Problem: Write out the lines below exactly, beginning at the one with "## Trial 4: Y55G/E68R/I71L" and stopping after the one with "The model says D52G"; the pictures are not copied.
○ ○ ○ ○ ○ ○ ○
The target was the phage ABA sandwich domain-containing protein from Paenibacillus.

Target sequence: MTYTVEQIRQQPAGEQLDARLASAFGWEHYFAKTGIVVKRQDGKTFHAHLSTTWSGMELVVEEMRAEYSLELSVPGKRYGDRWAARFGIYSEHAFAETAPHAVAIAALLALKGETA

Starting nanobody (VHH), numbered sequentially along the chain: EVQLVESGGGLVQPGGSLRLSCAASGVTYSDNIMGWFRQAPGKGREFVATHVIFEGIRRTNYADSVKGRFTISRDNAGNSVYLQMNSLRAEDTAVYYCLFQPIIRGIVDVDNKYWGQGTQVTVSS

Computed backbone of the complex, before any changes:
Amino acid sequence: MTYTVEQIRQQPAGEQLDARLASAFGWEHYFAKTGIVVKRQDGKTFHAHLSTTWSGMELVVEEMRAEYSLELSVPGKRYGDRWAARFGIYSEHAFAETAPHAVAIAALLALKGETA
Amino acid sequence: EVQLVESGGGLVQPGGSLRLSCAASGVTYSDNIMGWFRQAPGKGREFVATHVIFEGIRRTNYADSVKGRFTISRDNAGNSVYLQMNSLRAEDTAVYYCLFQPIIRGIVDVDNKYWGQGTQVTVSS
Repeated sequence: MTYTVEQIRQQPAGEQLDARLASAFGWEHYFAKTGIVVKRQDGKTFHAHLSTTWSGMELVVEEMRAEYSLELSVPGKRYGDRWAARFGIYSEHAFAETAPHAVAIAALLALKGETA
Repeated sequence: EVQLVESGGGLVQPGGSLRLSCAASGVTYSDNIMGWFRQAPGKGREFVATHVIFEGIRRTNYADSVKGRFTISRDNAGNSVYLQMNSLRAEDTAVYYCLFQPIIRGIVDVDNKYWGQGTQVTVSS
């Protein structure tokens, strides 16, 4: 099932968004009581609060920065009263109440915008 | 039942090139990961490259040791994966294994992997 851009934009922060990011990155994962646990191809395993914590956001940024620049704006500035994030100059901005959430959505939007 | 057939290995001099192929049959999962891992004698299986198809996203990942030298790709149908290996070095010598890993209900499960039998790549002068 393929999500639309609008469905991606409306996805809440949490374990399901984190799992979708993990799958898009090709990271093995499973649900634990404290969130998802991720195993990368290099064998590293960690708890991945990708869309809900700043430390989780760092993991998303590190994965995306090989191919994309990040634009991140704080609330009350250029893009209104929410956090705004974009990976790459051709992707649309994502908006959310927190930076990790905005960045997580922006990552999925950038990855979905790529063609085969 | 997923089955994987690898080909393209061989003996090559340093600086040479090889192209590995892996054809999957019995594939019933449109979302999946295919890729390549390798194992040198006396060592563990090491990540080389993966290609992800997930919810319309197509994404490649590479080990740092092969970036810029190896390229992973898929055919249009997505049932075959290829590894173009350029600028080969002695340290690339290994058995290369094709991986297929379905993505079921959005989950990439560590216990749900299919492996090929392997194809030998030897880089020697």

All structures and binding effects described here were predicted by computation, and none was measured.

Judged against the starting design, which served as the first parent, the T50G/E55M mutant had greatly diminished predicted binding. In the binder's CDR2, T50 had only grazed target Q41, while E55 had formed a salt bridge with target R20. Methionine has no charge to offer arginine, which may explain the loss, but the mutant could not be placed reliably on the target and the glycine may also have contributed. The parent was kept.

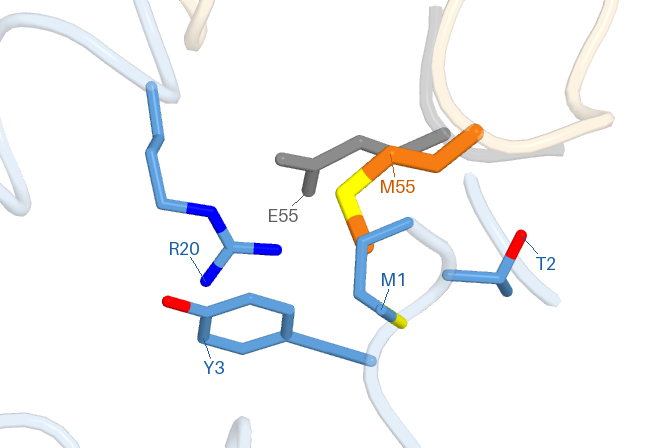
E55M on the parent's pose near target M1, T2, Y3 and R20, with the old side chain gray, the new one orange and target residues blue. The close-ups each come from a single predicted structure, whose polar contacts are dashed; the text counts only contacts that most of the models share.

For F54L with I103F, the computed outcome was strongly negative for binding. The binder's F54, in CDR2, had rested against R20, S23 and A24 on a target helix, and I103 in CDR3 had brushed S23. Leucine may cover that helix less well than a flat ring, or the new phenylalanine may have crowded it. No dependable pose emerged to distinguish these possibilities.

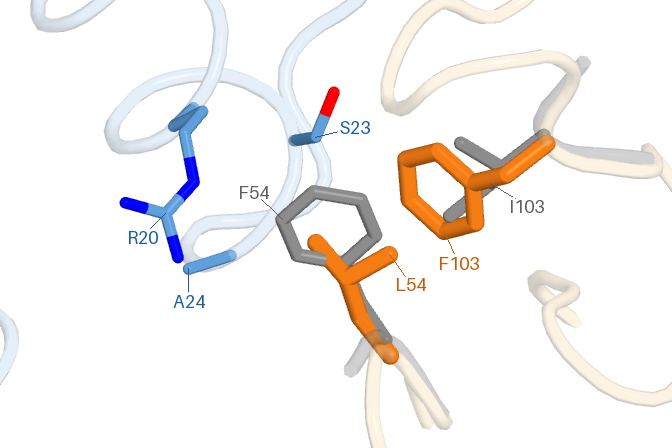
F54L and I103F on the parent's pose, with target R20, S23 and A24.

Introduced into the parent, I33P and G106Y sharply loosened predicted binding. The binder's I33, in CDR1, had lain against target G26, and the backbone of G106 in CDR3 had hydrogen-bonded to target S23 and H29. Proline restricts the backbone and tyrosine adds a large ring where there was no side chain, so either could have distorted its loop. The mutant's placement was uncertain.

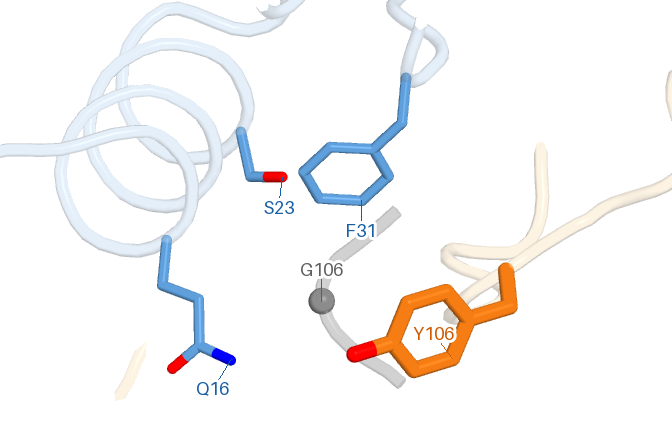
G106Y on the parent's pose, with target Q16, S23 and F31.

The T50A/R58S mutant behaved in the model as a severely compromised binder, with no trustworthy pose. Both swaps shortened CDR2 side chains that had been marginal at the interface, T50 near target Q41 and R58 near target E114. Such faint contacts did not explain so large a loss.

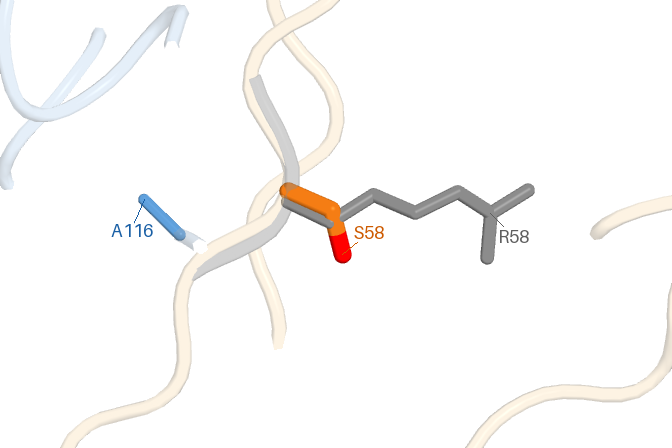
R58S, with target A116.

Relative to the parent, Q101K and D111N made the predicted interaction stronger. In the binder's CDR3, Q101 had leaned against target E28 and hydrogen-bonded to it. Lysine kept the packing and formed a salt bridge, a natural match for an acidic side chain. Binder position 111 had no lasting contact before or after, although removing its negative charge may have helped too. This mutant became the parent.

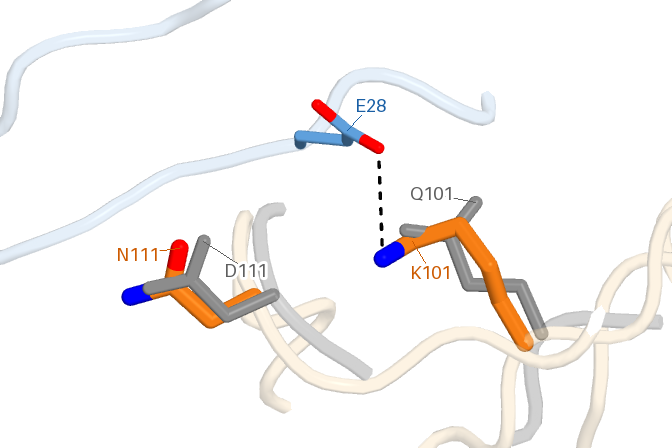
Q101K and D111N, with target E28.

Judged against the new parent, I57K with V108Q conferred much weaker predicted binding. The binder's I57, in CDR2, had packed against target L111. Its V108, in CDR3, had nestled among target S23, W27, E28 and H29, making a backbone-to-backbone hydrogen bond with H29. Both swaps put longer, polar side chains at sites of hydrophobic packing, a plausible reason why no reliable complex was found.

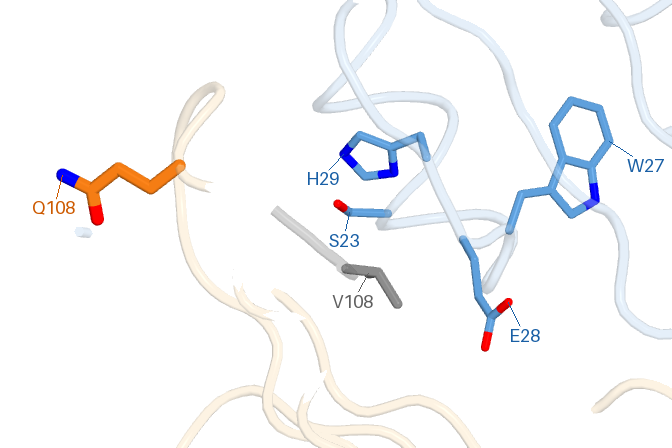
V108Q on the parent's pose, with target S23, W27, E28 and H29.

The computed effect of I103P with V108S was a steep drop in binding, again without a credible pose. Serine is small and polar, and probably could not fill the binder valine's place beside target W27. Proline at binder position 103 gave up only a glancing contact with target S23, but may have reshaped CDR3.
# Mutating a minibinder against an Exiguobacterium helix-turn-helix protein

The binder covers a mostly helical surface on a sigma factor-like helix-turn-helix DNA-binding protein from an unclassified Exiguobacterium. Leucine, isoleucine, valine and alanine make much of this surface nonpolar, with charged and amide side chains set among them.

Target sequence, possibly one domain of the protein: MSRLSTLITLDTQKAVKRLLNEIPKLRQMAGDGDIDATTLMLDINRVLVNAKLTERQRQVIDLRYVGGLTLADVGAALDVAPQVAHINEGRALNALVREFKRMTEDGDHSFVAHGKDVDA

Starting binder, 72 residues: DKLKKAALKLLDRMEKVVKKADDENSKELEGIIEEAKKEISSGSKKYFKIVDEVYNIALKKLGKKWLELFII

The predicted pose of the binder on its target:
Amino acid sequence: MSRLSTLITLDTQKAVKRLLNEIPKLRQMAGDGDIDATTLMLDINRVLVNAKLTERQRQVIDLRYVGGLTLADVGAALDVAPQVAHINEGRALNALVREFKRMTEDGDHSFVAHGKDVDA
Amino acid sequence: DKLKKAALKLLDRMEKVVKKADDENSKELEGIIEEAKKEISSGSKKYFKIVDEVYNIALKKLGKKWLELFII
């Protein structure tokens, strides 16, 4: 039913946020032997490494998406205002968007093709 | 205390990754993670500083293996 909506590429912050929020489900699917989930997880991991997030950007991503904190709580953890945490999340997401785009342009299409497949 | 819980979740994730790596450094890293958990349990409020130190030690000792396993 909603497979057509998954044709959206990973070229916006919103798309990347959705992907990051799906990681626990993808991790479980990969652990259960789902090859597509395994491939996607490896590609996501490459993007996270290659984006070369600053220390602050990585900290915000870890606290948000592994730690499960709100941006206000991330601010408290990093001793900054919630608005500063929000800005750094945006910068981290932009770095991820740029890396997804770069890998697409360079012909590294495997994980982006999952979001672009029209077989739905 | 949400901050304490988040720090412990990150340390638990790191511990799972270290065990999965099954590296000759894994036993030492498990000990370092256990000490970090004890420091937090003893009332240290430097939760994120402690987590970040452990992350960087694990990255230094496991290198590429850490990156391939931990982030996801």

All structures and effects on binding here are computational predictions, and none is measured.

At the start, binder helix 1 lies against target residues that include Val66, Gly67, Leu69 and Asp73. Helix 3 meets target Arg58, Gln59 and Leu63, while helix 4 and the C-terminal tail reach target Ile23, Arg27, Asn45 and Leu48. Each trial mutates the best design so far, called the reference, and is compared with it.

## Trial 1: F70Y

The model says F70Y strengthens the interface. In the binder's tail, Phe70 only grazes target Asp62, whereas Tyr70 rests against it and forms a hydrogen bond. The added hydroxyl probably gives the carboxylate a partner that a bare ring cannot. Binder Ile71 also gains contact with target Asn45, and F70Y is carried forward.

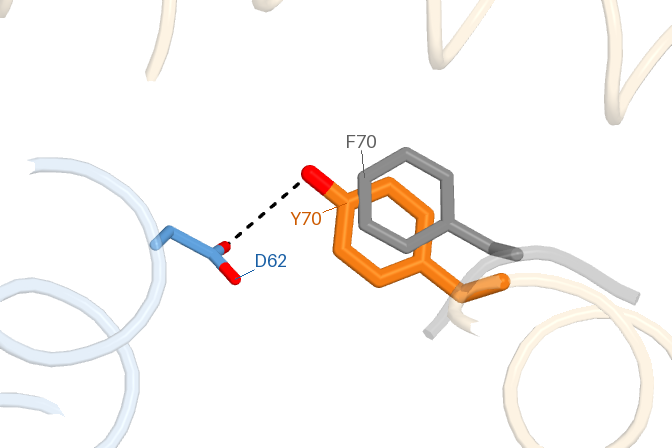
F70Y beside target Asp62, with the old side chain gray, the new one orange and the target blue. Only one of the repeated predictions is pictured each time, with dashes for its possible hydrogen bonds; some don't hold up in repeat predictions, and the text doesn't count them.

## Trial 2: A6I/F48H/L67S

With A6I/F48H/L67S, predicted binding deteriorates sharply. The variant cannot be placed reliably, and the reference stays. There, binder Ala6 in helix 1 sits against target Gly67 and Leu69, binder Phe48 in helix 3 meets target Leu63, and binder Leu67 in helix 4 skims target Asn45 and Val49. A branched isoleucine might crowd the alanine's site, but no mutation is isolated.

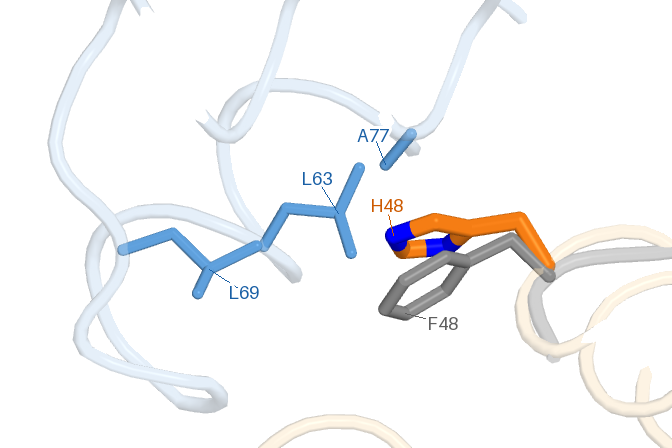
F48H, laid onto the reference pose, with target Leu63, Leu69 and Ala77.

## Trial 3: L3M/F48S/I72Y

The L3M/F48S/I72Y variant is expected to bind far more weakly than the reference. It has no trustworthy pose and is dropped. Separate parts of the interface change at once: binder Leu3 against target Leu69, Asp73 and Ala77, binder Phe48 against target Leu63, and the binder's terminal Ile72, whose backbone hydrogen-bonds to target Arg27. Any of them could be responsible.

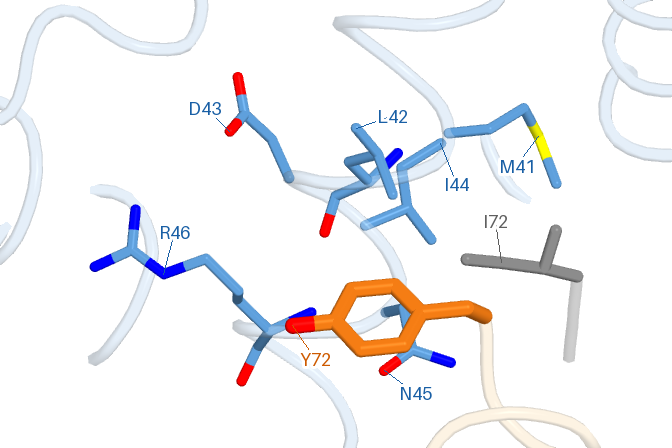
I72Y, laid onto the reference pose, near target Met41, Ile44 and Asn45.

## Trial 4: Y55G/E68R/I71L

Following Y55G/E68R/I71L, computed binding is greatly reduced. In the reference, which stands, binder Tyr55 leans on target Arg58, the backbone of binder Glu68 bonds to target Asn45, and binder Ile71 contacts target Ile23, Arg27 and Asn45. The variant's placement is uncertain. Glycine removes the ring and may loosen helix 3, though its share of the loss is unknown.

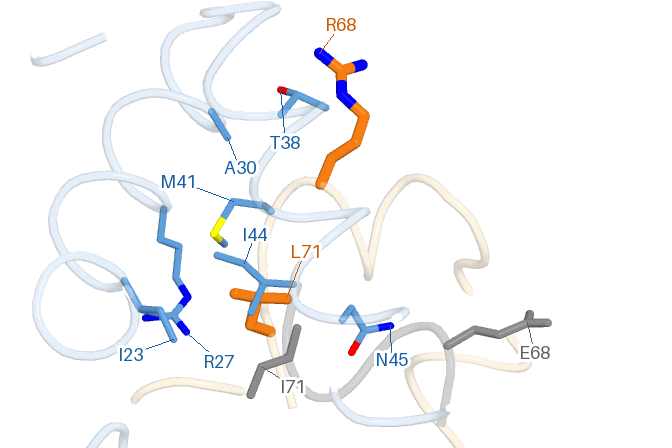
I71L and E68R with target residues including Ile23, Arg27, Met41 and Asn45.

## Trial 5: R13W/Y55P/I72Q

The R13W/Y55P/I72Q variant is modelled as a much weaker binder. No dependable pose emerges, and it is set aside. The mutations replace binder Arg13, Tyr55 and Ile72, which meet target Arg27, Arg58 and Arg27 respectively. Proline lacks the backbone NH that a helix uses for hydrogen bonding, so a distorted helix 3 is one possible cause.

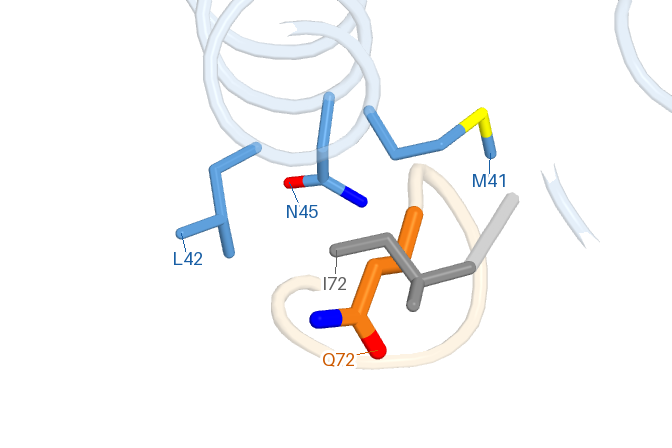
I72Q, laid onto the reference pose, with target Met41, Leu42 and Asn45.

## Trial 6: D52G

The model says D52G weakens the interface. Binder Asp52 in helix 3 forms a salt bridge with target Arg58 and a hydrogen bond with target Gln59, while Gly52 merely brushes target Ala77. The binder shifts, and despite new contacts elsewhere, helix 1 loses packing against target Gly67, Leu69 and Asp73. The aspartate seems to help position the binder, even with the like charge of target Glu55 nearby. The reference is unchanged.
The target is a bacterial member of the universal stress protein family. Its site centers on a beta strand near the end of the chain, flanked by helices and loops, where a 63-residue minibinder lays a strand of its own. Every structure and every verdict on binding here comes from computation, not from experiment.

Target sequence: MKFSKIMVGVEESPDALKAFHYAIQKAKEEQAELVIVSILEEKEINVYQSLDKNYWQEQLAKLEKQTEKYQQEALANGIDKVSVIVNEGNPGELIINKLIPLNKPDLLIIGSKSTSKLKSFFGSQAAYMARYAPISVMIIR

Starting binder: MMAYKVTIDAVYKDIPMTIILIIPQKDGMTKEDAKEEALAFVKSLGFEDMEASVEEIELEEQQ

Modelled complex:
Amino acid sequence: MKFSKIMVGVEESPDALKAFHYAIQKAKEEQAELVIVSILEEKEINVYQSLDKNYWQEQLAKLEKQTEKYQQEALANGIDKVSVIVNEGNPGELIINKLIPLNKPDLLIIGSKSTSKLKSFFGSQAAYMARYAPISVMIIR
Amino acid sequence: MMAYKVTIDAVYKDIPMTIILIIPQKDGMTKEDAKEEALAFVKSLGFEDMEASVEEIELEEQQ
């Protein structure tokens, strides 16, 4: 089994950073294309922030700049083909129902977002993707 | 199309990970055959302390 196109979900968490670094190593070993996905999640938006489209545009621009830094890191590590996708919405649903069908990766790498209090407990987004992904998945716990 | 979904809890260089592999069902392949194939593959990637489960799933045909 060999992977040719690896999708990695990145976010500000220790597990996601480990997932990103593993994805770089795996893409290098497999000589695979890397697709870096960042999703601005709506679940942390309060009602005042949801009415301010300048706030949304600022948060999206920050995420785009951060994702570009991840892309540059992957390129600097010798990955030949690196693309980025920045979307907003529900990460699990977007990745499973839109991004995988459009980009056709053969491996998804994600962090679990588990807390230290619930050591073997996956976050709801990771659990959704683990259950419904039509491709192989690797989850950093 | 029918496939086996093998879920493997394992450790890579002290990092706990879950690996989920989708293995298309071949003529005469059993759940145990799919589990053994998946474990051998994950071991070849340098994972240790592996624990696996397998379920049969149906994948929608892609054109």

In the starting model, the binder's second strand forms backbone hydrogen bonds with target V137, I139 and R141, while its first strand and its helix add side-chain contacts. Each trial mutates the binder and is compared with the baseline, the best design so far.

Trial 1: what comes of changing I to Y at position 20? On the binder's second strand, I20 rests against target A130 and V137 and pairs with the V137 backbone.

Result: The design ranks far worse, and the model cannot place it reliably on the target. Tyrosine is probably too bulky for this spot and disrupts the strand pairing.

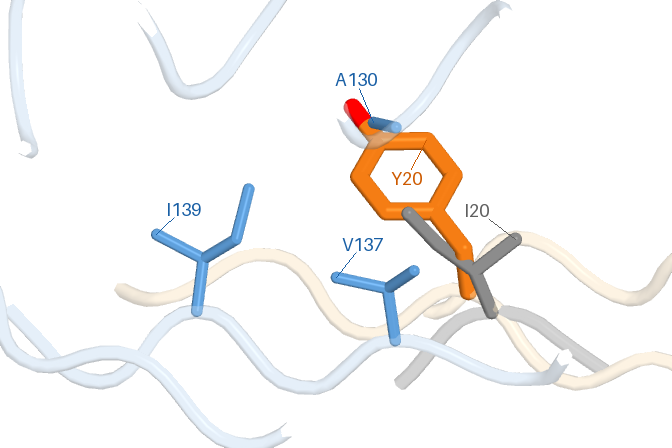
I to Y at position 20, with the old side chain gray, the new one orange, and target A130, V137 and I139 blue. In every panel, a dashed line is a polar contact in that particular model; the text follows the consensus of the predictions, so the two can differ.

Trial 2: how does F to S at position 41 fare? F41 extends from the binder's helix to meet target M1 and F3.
○ ○ ○ ○ ○ ○ ○
Result for this exercise:
## Trial 4: Y55G/E68R/I71L

Following Y55G/E68R/I71L, computed binding is greatly reduced. In the reference, which stands, binder Tyr55 leans on target Arg58, the backbone of binder Glu68 bonds to target Asn45, and binder Ile71 contacts target Ile23, Arg27 and Asn45. The variant's placement is uncertain. Glycine removes the ring and may loosen helix 3, though its share of the loss is unknown.

I71L and E68R with target residues including Ile23, Arg27, Met41 and Asn45.

## Trial 5: R13W/Y55P/I72Q

The R13W/Y55P/I72Q variant is modelled as a much weaker binder. No dependable pose emerges, and it is set aside. The mutations replace binder Arg13, Tyr55 and Ile72, which meet target Arg27, Arg58 and Arg27 respectively. Proline lacks the backbone NH that a helix uses for hydrogen bonding, so a distorted helix 3 is one possible cause.

I72Q, laid onto the reference pose, with target Met41, Leu42 and Asn45.

## Trial 6: D52G

The model says D52G weakens the interface. Binder Asp52 in helix 3 forms a salt bridge with target Arg58 and a hydrogen bond with target Gln59, while Gly52 merely brushes target Ala77. The binder shifts, and despite new contacts elsewhere, helix 1 loses packing against target Gly67, Leu69 and Asp73. The aspartate seems to help position the binder, even with the like charge of target Glu55 nearby. The reference is unchanged.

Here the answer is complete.